Work item:
Pull out each line of the data that includes the word "histone".

Extracted material:
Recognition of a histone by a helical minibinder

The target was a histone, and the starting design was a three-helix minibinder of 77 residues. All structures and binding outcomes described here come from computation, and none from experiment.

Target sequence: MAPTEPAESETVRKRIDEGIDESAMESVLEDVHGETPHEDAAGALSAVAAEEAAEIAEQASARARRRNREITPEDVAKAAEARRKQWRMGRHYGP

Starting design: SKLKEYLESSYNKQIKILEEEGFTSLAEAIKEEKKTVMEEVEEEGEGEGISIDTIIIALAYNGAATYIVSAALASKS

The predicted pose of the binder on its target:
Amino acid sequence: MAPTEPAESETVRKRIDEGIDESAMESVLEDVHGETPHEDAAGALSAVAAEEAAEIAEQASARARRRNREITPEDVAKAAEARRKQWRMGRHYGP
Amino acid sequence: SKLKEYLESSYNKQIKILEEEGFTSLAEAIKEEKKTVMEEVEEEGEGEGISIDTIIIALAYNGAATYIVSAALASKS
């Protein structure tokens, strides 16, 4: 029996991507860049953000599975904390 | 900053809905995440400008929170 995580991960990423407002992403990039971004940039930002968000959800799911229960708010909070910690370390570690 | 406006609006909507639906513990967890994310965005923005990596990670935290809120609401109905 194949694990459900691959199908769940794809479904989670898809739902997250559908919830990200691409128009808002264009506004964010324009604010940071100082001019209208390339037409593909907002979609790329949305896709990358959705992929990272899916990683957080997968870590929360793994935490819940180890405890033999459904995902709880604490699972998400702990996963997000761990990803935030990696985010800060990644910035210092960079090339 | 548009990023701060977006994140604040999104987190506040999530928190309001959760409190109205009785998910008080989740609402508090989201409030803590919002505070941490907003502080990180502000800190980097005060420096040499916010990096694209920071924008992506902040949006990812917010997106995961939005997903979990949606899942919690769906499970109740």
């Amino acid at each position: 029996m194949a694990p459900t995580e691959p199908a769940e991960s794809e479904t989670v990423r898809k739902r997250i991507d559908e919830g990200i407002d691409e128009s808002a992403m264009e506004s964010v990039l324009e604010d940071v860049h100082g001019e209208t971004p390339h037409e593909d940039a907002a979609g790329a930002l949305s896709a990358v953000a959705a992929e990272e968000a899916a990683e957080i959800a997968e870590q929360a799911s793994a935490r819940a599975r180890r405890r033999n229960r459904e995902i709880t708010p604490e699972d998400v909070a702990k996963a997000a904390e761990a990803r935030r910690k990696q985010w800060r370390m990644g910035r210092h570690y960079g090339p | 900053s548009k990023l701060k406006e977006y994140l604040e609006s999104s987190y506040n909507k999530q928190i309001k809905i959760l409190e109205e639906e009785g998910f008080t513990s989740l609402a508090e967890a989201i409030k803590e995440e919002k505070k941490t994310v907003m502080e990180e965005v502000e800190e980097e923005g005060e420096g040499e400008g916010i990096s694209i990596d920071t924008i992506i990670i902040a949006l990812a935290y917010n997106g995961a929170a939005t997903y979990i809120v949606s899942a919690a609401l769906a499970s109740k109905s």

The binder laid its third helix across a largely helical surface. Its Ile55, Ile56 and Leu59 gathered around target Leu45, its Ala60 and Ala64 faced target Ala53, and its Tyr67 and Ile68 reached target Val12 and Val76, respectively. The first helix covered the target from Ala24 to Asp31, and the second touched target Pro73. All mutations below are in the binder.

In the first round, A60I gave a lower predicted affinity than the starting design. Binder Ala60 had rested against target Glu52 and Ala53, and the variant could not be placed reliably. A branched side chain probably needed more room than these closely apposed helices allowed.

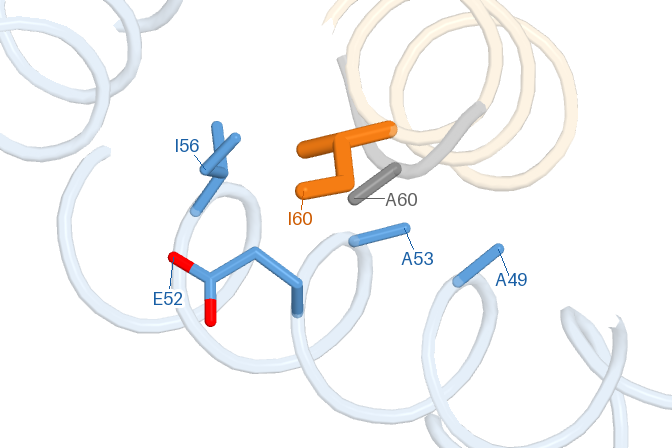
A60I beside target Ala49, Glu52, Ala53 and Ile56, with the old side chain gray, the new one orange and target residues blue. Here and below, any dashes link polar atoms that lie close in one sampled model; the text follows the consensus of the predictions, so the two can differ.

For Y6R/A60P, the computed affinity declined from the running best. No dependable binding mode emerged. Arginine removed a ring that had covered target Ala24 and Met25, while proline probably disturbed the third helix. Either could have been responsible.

Answer below:
Recognition of a histone by a helical minibinder
The target was a histone, and the starting design was a three-helix minibinder of 77 residues. All structures and binding outcomes described here come from computation, and none from experiment.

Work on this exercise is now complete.